Threshold density of 18.2 kW/cm² at 4 K

Lasing persists up to 90 K

Compact device footprint of 7 μm²

Abstract

GeSn alloys have been regarded as a potential lasing material for a complementary metal-oxide-semiconductor (CMOS)-compatible light source. Despite their remarkable progress, all GeSn lasers reported to date have large device footprints and active areas, which prevent the realization of densely integrated on-chip lasers operating at low power consumption. Here, we present a 1D photonic crystal (PC) nanobeam with a very small device footprint of 7 ${\mu}m^2$ and a compact active area of ~1.2 ${\mu}m^2$ on a high-quality GeSn-on-insulator (GeSnOI) substrate.

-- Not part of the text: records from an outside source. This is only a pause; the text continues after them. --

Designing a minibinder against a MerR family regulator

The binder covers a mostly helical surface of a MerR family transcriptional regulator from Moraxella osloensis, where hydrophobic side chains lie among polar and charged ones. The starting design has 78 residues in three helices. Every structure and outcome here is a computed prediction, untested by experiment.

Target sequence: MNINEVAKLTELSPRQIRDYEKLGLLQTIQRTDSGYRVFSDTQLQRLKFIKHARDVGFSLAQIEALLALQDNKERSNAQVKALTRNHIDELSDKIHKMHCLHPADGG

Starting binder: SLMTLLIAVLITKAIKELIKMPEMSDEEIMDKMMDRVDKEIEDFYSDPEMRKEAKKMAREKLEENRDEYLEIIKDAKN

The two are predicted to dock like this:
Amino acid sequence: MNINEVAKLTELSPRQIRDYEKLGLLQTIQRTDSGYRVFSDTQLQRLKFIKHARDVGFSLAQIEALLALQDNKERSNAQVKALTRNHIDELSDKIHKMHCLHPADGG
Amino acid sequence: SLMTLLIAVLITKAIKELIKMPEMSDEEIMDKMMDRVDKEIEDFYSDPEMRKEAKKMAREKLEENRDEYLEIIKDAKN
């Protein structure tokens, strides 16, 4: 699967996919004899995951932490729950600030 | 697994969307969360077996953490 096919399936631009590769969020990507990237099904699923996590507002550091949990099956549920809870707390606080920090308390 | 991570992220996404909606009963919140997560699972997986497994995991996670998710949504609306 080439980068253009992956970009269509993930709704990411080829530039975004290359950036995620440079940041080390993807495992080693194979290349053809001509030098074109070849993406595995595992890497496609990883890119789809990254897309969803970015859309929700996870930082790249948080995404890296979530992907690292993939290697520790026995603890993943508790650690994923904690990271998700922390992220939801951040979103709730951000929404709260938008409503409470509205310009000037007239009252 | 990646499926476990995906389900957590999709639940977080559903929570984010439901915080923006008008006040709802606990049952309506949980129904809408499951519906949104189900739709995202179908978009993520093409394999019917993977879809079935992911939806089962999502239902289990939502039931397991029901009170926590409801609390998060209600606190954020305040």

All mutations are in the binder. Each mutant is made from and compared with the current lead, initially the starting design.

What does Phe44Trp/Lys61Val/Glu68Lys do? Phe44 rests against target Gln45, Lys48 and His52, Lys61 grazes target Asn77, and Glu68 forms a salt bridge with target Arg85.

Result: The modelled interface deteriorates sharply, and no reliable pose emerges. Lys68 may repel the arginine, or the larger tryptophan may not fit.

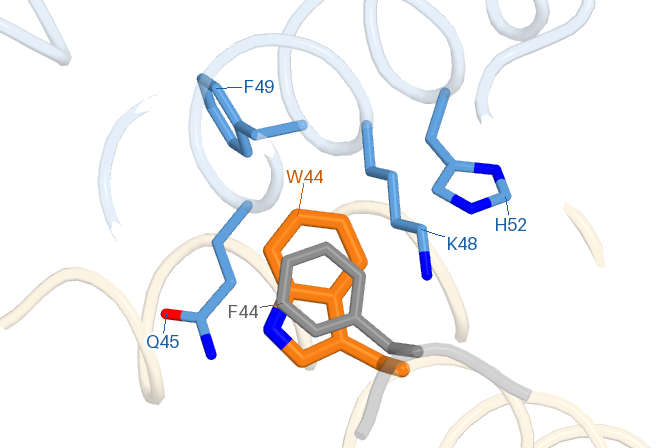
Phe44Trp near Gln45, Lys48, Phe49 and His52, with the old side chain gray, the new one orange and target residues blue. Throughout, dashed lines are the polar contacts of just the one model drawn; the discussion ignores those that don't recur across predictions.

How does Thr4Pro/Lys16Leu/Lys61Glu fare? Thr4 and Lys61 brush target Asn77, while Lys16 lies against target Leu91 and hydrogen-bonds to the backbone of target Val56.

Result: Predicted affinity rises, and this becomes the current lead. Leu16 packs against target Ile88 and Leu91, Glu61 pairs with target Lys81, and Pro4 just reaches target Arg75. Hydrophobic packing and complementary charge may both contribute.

We also report that the improved directness in our strain-free nanobeam lasers leads to a lower threshold density and a higher operating temperature compared to the compressive strained counterparts. The threshold density of the strain-free nanobeam laser is ~18.2 kW cm$^{ -2}$ at 4 K, which is significantly lower than that of the unreleased nanobeam laser (~38.4 kW cm$^{ -2}$ at 4 K). Lasing in the strain-free nanobeam device persists up to 90 K, whereas the unreleased nanobeam shows a quenching of the lasing at a temperature of 70 K. Our demonstration offers a new avenue towards developing practical group-IV light sources with high-density integration and low power consumption.